[YOUR GOAL]:
Within the listing below, filter for "sequentially" and copy every matching line.

[LISTED RECORDS]:

....

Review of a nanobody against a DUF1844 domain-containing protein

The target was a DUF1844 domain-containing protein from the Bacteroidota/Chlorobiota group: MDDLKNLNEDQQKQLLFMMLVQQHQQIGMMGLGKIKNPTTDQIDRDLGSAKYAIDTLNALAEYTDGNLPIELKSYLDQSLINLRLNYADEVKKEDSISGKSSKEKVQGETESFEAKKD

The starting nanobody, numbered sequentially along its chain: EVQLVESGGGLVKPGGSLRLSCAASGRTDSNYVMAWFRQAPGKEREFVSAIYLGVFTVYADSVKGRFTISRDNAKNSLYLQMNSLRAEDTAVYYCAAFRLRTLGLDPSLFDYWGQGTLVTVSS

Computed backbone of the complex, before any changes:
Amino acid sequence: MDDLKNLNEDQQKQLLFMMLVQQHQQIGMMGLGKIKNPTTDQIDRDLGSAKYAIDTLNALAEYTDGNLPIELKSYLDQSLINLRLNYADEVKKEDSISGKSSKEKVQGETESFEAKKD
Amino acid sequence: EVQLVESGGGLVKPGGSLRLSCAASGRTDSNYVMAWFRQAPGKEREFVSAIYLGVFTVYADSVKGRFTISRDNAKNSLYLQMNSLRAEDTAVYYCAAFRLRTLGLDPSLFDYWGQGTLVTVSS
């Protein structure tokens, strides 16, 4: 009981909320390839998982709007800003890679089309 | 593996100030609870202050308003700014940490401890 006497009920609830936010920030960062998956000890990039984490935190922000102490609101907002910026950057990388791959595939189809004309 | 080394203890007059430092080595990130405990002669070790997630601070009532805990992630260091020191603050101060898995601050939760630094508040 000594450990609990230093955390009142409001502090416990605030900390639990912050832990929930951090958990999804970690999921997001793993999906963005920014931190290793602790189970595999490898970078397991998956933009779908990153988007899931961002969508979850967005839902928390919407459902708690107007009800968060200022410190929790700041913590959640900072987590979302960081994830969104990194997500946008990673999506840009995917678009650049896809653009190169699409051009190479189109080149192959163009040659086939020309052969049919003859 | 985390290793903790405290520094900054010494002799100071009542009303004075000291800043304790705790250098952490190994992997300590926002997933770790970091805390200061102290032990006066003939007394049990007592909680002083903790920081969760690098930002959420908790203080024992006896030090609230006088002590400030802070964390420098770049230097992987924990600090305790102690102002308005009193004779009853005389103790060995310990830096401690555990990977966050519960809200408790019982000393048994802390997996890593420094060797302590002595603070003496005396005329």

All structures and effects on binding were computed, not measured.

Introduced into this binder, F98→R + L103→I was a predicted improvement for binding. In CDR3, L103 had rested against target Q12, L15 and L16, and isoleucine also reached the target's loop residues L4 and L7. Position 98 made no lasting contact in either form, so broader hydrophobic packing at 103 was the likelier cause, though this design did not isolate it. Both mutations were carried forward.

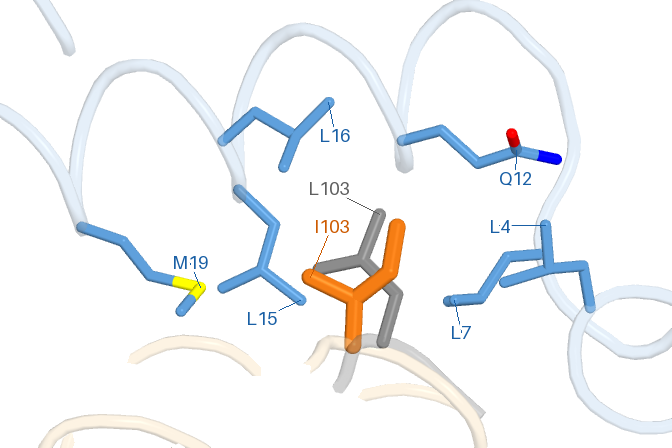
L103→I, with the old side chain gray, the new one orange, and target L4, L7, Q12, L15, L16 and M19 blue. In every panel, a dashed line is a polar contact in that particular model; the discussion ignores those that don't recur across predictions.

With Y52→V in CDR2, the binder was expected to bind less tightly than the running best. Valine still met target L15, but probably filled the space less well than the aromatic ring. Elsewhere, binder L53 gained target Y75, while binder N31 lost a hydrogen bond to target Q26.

....

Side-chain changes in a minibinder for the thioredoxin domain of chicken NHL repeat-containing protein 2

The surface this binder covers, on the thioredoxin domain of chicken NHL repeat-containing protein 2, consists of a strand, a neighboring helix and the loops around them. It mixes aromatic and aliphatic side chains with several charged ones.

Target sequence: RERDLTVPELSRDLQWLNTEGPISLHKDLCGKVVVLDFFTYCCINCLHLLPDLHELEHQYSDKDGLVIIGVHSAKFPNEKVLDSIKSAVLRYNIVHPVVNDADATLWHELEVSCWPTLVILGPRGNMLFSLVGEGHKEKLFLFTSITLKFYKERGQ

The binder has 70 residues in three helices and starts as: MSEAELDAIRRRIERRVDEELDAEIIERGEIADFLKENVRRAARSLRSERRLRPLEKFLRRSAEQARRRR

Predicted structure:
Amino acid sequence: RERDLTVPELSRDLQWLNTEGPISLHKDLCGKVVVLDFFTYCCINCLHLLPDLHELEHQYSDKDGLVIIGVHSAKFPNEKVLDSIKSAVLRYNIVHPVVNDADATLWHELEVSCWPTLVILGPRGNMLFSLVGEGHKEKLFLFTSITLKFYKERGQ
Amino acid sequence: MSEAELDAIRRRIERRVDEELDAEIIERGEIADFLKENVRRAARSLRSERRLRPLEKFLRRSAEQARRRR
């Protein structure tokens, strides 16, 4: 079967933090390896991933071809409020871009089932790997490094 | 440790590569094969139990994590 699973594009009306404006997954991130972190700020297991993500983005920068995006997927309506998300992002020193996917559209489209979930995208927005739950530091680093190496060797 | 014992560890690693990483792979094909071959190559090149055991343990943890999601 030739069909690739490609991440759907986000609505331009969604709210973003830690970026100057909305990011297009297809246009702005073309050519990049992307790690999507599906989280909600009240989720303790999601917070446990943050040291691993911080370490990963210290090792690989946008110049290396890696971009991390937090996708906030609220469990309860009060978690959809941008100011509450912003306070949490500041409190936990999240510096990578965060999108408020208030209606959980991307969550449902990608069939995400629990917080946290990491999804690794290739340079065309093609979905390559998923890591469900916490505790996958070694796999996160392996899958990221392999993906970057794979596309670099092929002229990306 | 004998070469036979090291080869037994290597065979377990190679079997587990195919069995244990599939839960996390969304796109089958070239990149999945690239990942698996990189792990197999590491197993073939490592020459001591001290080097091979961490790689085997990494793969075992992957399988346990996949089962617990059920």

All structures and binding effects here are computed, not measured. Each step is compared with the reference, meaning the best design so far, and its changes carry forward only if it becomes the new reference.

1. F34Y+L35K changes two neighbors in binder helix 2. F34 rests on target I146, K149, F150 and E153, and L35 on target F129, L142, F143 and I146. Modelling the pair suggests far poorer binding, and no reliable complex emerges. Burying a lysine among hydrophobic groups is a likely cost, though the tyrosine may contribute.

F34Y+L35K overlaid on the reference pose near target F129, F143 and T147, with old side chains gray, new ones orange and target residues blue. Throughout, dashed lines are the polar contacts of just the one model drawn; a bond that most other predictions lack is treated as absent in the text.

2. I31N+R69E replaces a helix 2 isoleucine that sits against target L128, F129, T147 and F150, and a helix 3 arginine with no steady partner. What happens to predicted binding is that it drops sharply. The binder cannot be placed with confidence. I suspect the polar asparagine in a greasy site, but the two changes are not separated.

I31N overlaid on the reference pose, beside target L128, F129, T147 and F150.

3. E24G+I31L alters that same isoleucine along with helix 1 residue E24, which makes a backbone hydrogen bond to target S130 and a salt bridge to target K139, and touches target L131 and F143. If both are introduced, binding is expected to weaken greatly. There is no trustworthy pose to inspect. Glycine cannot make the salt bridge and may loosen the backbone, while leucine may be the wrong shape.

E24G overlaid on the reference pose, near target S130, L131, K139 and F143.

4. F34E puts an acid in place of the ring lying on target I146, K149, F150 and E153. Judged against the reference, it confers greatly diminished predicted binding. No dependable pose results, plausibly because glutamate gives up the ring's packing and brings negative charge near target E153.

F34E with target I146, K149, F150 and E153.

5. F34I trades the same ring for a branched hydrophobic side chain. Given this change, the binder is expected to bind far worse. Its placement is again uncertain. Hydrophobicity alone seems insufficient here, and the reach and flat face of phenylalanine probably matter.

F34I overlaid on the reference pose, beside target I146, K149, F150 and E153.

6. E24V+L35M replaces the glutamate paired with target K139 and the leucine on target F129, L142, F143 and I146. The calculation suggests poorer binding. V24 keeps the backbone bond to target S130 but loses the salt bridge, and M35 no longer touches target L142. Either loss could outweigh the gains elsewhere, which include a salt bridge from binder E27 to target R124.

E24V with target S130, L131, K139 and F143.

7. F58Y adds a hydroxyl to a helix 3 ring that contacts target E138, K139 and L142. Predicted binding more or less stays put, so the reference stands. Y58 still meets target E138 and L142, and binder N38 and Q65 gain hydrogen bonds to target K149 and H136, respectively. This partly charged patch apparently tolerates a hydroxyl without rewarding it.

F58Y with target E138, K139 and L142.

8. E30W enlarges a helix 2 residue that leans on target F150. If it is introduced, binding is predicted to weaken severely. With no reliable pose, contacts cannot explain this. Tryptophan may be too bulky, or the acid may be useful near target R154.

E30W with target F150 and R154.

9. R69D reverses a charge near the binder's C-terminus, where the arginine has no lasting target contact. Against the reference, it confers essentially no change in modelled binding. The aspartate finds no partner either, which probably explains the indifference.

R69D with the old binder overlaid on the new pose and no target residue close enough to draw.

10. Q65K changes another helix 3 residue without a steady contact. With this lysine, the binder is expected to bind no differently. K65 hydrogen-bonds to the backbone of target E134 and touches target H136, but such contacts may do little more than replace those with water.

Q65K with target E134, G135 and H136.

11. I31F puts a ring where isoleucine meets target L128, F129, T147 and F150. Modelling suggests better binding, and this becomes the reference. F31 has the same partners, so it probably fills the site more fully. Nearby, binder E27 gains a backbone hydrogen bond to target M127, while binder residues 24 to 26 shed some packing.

....

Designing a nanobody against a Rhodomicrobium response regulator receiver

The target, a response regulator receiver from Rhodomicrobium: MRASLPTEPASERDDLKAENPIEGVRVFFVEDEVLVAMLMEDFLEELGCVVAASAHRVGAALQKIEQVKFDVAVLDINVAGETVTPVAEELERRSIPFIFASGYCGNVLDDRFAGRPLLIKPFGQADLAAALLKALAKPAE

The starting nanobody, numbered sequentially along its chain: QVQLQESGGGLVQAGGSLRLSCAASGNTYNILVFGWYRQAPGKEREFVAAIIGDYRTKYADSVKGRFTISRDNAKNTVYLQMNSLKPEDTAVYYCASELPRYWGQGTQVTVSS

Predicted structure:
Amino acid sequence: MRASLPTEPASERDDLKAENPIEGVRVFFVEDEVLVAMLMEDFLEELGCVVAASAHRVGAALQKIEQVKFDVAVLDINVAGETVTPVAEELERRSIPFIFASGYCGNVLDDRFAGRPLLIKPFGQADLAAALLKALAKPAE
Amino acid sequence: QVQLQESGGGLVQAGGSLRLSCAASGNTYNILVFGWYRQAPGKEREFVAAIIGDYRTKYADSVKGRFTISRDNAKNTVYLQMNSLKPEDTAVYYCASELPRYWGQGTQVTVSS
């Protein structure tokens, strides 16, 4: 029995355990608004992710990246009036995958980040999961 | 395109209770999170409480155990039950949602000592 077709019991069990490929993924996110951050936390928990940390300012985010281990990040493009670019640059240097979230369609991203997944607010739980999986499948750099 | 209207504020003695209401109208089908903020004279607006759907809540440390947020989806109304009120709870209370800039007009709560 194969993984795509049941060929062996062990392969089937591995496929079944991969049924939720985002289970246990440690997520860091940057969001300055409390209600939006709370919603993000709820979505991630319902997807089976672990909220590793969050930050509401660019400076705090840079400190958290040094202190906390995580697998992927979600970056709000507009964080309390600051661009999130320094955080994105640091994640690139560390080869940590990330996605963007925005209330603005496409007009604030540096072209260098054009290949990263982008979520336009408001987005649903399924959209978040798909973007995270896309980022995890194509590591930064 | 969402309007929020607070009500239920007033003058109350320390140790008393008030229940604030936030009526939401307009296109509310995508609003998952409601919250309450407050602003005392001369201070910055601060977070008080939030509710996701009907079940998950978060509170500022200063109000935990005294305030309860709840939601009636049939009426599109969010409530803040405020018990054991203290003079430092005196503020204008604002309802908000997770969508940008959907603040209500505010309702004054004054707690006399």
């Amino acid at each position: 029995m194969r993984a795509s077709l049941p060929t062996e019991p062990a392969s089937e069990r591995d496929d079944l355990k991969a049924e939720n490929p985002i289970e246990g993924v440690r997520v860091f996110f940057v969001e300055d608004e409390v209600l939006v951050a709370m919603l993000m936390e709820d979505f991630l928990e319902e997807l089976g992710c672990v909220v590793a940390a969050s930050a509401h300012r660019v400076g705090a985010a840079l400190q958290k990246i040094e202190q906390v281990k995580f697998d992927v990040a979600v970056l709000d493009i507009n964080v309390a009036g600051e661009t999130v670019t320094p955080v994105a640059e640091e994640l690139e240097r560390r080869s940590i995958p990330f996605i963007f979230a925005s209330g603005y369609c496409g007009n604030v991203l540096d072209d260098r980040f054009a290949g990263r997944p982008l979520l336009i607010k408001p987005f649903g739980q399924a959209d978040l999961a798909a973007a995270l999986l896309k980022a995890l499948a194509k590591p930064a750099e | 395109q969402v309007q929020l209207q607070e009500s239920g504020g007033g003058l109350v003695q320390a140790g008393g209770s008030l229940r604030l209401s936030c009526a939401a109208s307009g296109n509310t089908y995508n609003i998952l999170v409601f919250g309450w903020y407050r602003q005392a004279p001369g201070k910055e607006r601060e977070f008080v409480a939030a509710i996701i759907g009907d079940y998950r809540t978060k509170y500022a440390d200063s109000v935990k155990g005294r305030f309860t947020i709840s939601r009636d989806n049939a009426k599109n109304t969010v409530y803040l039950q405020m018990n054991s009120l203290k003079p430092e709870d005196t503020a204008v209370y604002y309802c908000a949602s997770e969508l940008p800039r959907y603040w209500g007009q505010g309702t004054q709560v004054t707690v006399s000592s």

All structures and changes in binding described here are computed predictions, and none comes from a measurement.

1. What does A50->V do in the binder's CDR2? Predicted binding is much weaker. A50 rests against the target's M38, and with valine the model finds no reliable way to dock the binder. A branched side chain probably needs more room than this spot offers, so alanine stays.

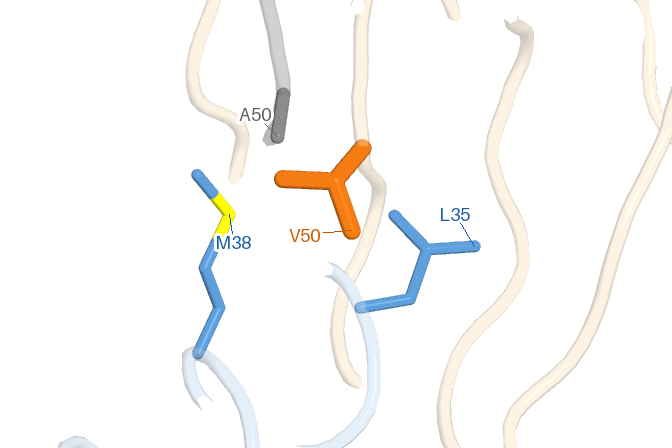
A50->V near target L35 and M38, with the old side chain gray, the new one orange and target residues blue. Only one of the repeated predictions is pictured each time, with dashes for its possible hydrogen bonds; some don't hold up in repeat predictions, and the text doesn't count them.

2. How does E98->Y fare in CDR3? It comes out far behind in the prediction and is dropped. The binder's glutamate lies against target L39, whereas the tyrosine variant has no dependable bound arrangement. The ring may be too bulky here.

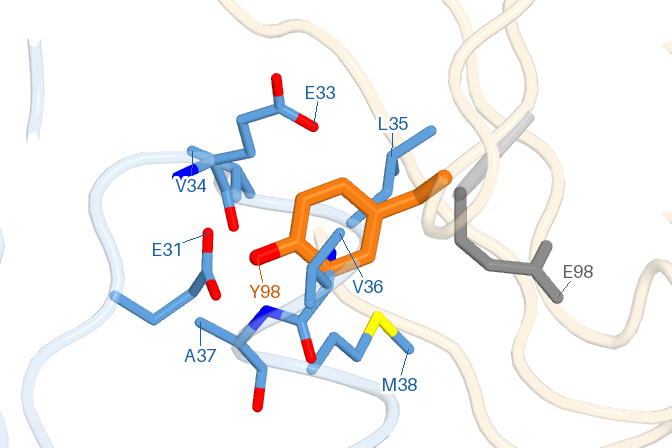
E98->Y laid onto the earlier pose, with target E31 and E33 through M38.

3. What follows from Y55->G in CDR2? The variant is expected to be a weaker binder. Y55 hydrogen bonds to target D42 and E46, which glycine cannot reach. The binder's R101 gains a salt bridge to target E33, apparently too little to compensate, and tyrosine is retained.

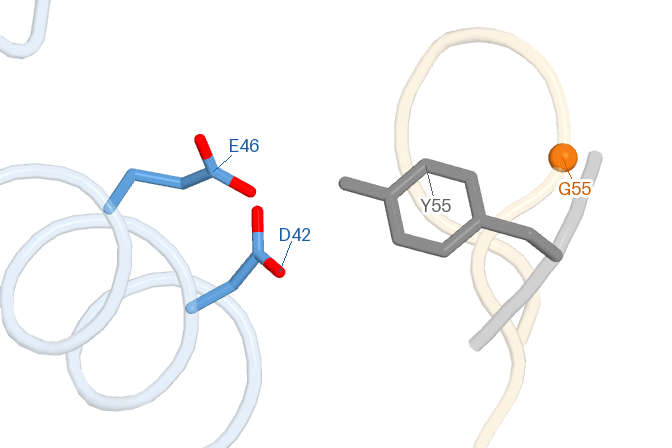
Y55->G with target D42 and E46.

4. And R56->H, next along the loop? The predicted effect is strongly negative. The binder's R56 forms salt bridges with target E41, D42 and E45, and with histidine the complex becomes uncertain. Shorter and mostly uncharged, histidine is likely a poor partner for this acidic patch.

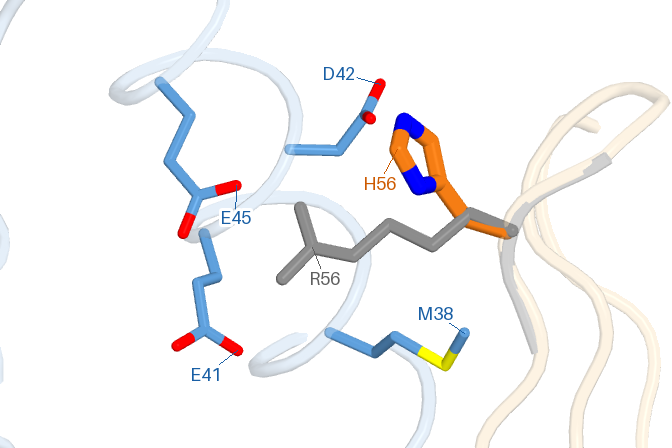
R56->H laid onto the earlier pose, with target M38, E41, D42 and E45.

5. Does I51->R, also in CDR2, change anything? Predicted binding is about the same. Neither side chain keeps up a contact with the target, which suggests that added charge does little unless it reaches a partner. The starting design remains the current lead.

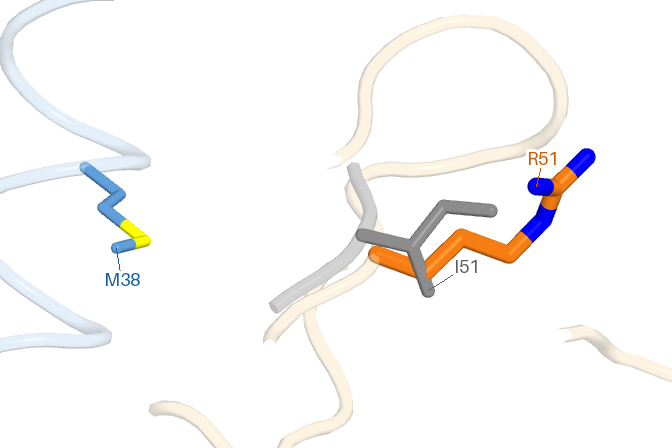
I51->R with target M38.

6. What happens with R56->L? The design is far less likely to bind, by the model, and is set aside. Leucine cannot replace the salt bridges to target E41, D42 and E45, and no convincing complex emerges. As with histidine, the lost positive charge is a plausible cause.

....

[EXERCISE RESPONSE]:
The starting nanobody, numbered sequentially along its chain: EVQLVESGGGLVKPGGSLRLSCAASGRTDSNYVMAWFRQAPGKEREFVSAIYLGVFTVYADSVKGRFTISRDNAKNSLYLQMNSLRAEDTAVYYCAAFRLRTLGLDPSLFDYWGQGTLVTVSS
The starting nanobody, numbered sequentially along its chain: QVQLQESGGGLVQAGGSLRLSCAASGNTYNILVFGWYRQAPGKEREFVAAIIGDYRTKYADSVKGRFTISRDNAKNTVYLQMNSLKPEDTAVYYCASELPRYWGQGTQVTVSS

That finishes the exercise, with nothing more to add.